Half-French, half-Puerto Rican Kiele Michelle Sanchez portrayed Nikki in six episodes of the third season of Lost. She had trouble filming her burial scene due to her claustrophobia. Rodrigo Santoro, who has been called "the Brazilian Tom Cruise" and "the Brazilian Russell Crowe", was cast in his first major American television role as Paulo on Lost. Appearing in a total of seven episodes, Santoro was reportedly paid "between $2634 and $6427 a week". Lindelof called Santoro "talented" and "perfect for Lost because he's a face that the American audience is not familiar with", despite being an award-winning actor in his home country of Brazil. Part of the reason Santoro was cast over other actors was because his physique was deemed attractive; however, the writers said that they were not interested in writing for his character with that in mind, nor did he want them to. Santoro has stated he enjoyed working with Sanchez and hoped to return to work on Lost.

==Reception==
Reaction to the "devious, but doomed" characters was more negative than for other Lost characters. One Entertainment Weekly journalist gave Paulo the nickname "Paulo Poops-a-Lot", referencing scenes from the episodes "The Cost of Living" and "Enter 77". America Online's TV Squad criticized the writing for the characters, and the characters were called "incredibly annoying" by Maclean's magazine. Television Without Pity called Paulo "walking collateral damage". TV Guide wrote they were "too darn perfect-looking to be believable as humans". Entertainment Weekly included them in their list of the "21 Most Annoying TV Characters Ever", commenting "no one could have predicted how grating the pair's whiny inanity would become."
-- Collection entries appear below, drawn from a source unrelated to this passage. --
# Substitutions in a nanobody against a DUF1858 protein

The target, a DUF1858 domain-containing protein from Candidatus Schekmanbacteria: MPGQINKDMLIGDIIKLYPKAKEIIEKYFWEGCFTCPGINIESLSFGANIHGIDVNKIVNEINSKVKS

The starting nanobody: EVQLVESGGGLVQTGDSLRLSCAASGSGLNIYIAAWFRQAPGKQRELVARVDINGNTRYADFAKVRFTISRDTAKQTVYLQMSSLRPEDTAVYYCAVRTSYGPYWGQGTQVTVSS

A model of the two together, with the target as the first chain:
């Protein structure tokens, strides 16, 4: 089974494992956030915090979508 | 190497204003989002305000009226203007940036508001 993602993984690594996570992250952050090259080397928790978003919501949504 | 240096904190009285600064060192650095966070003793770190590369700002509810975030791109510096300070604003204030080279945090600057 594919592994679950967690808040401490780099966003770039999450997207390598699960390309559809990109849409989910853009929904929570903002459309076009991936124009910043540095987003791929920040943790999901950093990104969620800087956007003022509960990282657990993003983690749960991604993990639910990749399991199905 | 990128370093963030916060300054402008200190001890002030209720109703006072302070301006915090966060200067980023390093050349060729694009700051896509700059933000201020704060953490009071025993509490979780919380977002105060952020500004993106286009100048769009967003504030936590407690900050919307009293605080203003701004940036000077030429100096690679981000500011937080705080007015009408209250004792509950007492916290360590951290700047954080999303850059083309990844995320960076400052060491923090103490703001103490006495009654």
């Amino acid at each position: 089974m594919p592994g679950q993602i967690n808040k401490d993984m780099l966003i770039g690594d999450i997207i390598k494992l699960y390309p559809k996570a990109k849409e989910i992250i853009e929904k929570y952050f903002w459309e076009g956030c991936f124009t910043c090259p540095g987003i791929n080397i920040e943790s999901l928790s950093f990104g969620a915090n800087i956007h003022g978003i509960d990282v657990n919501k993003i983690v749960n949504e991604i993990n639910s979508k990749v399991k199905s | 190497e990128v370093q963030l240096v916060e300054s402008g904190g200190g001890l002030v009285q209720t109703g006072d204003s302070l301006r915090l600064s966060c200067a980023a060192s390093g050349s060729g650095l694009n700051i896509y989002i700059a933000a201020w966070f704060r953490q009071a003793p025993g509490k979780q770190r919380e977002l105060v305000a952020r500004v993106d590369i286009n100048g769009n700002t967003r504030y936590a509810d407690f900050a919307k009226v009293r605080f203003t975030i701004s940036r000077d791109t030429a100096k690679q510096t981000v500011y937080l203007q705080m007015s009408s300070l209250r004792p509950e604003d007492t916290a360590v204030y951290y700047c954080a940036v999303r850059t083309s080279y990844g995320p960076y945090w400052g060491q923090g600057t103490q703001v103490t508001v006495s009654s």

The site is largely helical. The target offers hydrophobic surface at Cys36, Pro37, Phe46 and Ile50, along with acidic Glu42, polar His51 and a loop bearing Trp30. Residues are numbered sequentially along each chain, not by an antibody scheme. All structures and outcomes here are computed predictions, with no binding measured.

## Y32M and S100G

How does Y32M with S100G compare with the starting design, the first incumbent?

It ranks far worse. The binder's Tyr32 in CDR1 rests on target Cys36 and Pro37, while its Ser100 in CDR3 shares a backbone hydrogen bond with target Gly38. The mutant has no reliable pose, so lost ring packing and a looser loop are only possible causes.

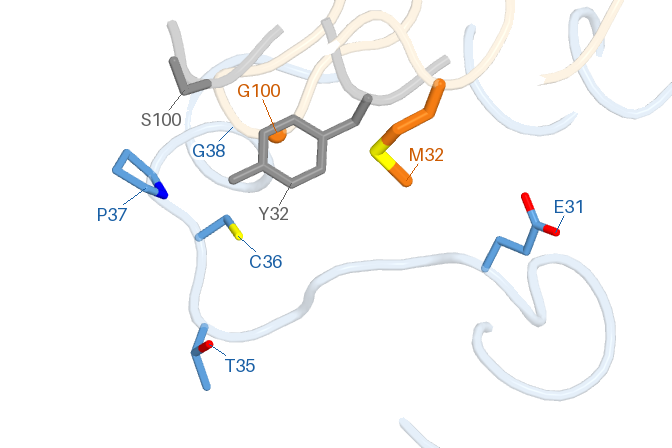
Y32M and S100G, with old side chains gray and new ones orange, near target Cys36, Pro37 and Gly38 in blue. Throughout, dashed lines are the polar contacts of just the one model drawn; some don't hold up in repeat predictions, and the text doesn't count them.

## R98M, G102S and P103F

When rumors circulated on the Internet and were mentioned in ABC commercials that the characters were going to die, some viewers hoped for a "double murder" of Nikki and Paulo and rejoiced when their wish was granted. Over three months before the episode aired on television, Santoro stated in an interview with Brazilian Rolling Stone that his character would die in the middle of the third season. It was also announced that Sanchez had signed on to film a fall 2007 pilot for another ABC show, Football Wives, and thus, it would have been unlikely for her to continue to act as a "murderous femme fatale".